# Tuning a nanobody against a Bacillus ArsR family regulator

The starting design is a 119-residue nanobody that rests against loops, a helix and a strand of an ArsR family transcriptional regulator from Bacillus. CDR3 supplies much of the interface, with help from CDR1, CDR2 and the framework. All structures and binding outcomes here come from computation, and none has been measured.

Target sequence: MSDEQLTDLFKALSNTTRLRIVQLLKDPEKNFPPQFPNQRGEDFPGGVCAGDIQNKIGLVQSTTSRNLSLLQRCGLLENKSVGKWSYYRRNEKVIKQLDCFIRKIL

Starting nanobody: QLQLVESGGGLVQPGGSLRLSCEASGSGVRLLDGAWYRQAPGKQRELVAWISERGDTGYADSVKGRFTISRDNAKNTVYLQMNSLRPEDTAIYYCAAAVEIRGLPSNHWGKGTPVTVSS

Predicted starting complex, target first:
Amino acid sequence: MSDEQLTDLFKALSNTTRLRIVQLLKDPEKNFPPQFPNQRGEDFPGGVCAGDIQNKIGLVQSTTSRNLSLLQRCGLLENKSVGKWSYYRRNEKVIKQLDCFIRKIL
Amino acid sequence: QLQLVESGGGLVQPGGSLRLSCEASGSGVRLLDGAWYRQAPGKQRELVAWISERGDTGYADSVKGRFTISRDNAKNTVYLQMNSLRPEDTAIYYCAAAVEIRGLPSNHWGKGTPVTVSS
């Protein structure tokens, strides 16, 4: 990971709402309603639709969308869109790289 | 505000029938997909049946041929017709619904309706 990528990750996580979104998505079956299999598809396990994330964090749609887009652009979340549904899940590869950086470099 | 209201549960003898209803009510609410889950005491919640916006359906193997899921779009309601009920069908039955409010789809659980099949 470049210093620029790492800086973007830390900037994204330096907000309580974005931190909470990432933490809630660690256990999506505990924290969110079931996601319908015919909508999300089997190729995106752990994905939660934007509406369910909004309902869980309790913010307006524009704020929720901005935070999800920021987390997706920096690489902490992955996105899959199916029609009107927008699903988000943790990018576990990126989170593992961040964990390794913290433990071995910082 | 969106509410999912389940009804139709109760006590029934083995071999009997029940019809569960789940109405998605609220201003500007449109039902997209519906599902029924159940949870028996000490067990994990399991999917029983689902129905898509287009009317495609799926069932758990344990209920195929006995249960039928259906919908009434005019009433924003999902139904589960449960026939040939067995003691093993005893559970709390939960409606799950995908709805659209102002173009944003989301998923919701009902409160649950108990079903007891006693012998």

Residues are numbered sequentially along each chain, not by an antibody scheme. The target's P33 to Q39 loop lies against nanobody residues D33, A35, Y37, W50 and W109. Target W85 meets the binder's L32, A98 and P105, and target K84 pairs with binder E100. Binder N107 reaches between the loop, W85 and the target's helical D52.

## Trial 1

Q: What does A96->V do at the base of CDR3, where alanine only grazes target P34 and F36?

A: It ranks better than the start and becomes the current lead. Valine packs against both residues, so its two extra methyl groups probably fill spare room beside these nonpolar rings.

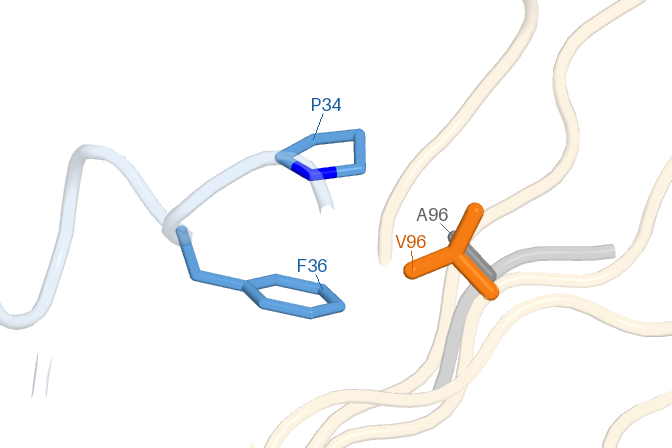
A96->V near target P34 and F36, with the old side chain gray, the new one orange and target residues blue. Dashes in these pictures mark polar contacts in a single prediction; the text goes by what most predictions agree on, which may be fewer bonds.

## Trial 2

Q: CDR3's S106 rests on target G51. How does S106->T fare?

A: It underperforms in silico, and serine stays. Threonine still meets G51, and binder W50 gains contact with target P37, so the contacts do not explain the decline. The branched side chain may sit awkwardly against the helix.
+--
# Exercise:
With the pictures stripped out, return each record word for word.

# Exercise answer:
# Tuning a nanobody against a Bacillus ArsR family regulator

The starting design is a 119-residue nanobody that rests against loops, a helix and a strand of an ArsR family transcriptional regulator from Bacillus. CDR3 supplies much of the interface, with help from CDR1, CDR2 and the framework. All structures and binding outcomes here come from computation, and none has been measured.

Target sequence: MSDEQLTDLFKALSNTTRLRIVQLLKDPEKNFPPQFPNQRGEDFPGGVCAGDIQNKIGLVQSTTSRNLSLLQRCGLLENKSVGKWSYYRRNEKVIKQLDCFIRKIL

Starting nanobody: QLQLVESGGGLVQPGGSLRLSCEASGSGVRLLDGAWYRQAPGKQRELVAWISERGDTGYADSVKGRFTISRDNAKNTVYLQMNSLRPEDTAIYYCAAAVEIRGLPSNHWGKGTPVTVSS

Predicted starting complex, target first:
Amino acid sequence: MSDEQLTDLFKALSNTTRLRIVQLLKDPEKNFPPQFPNQRGEDFPGGVCAGDIQNKIGLVQSTTSRNLSLLQRCGLLENKSVGKWSYYRRNEKVIKQLDCFIRKIL
Amino acid sequence: QLQLVESGGGLVQPGGSLRLSCEASGSGVRLLDGAWYRQAPGKQRELVAWISERGDTGYADSVKGRFTISRDNAKNTVYLQMNSLRPEDTAIYYCAAAVEIRGLPSNHWGKGTPVTVSS
């Protein structure tokens, strides 16, 4: 990971709402309603639709969308869109790289 | 505000029938997909049946041929017709619904309706 990528990750996580979104998505079956299999598809396990994330964090749609887009652009979340549904899940590869950086470099 | 209201549960003898209803009510609410889950005491919640916006359906193997899921779009309601009920069908039955409010789809659980099949 470049210093620029790492800086973007830390900037994204330096907000309580974005931190909470990432933490809630660690256990999506505990924290969110079931996601319908015919909508999300089997190729995106752990994905939660934007509406369910909004309902869980309790913010307006524009704020929720901005935070999800920021987390997706920096690489902490992955996105899959199916029609009107927008699903988000943790990018576990990126989170593992961040964990390794913290433990071995910082 | 969106509410999912389940009804139709109760006590029934083995071999009997029940019809569960789940109405998605609220201003500007449109039902997209519906599902029924159940949870028996000490067990994990399991999917029983689902129905898509287009009317495609799926069932758990344990209920195929006995249960039928259906919908009434005019009433924003999902139904589960449960026939040939067995003691093993005893559970709390939960409606799950995908709805659209102002173009944003989301998923919701009902409160649950108990079903007891006693012998």

Residues are numbered sequentially along each chain, not by an antibody scheme. The target's P33 to Q39 loop lies against nanobody residues D33, A35, Y37, W50 and W109. Target W85 meets the binder's L32, A98 and P105, and target K84 pairs with binder E100. Binder N107 reaches between the loop, W85 and the target's helical D52.

## Trial 1

Q: What does A96->V do at the base of CDR3, where alanine only grazes target P34 and F36?

A: It ranks better than the start and becomes the current lead. Valine packs against both residues, so its two extra methyl groups probably fill spare room beside these nonpolar rings.

A96->V near target P34 and F36, with the old side chain gray, the new one orange and target residues blue. Dashes in these pictures mark polar contacts in a single prediction; the text goes by what most predictions agree on, which may be fewer bonds.

## Trial 2

Q: CDR3's S106 rests on target G51. How does S106->T fare?

A: It underperforms in silico, and serine stays. Threonine still meets G51, and binder W50 gains contact with target P37, so the contacts do not explain the decline. The branched side chain may sit awkwardly against the helix.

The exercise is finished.